Can you pull out each line of the data below that includes the word "thioredoxin"?
━━━━━━━━━━━━━━━━
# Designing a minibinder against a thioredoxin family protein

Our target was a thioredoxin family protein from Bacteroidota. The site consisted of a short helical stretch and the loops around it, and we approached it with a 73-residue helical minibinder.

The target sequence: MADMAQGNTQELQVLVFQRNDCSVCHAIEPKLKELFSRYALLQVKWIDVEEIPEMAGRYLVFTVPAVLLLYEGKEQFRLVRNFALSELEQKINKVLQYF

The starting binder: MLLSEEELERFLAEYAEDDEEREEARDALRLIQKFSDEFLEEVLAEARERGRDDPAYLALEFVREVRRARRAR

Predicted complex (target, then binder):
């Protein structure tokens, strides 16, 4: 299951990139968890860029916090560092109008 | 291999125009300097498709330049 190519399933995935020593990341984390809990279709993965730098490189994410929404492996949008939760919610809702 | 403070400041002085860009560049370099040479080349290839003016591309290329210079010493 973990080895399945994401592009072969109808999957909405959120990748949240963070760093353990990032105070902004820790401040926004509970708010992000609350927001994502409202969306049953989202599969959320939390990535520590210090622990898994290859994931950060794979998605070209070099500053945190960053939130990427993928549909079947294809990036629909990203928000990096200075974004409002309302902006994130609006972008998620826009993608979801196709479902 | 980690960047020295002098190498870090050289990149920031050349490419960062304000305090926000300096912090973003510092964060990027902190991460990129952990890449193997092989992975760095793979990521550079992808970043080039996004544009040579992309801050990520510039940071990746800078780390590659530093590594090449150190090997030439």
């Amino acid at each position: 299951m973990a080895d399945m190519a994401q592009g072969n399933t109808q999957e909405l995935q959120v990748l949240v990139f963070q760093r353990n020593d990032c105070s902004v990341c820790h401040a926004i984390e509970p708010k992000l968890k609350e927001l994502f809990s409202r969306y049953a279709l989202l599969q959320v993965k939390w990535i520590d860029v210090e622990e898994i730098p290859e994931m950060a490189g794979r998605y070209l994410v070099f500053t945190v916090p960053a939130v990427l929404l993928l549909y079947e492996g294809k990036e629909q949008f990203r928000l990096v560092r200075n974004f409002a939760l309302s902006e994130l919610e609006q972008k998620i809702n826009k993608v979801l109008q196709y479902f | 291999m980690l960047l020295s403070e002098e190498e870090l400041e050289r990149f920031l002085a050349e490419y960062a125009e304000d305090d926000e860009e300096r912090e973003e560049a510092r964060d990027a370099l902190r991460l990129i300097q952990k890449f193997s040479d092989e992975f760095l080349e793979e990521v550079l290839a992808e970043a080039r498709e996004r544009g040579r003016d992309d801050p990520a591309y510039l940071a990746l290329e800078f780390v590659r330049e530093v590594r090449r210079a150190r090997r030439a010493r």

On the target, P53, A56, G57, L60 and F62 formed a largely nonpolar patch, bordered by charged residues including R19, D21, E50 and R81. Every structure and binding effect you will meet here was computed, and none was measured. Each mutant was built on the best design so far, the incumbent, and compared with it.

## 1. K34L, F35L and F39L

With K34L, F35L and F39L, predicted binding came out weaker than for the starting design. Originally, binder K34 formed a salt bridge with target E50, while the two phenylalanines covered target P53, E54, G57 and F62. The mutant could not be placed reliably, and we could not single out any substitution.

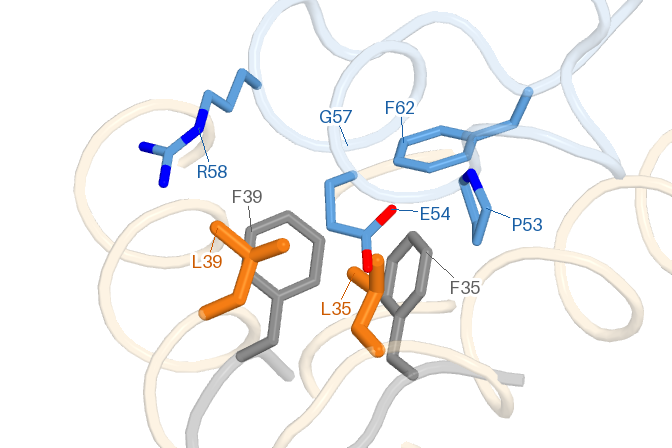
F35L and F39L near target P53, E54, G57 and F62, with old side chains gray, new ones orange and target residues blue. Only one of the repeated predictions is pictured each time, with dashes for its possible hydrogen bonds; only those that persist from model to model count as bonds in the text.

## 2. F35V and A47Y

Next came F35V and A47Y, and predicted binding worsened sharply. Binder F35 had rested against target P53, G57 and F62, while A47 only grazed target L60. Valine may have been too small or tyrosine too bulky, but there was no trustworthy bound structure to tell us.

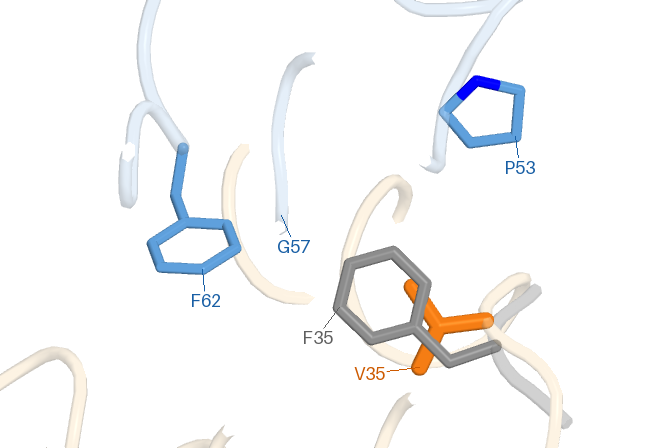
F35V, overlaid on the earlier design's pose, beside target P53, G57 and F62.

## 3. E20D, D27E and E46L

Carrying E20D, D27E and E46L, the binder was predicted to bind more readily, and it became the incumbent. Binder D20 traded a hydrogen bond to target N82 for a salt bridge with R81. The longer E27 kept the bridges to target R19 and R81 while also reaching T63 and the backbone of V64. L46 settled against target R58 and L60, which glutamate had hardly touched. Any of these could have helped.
━━━━━━━━━━━━━━━━
Solution to the problem —
# Designing a minibinder against a thioredoxin family protein
Our target was a thioredoxin family protein from Bacteroidota. The site consisted of a short helical stretch and the loops around it, and we approached it with a 73-residue helical minibinder.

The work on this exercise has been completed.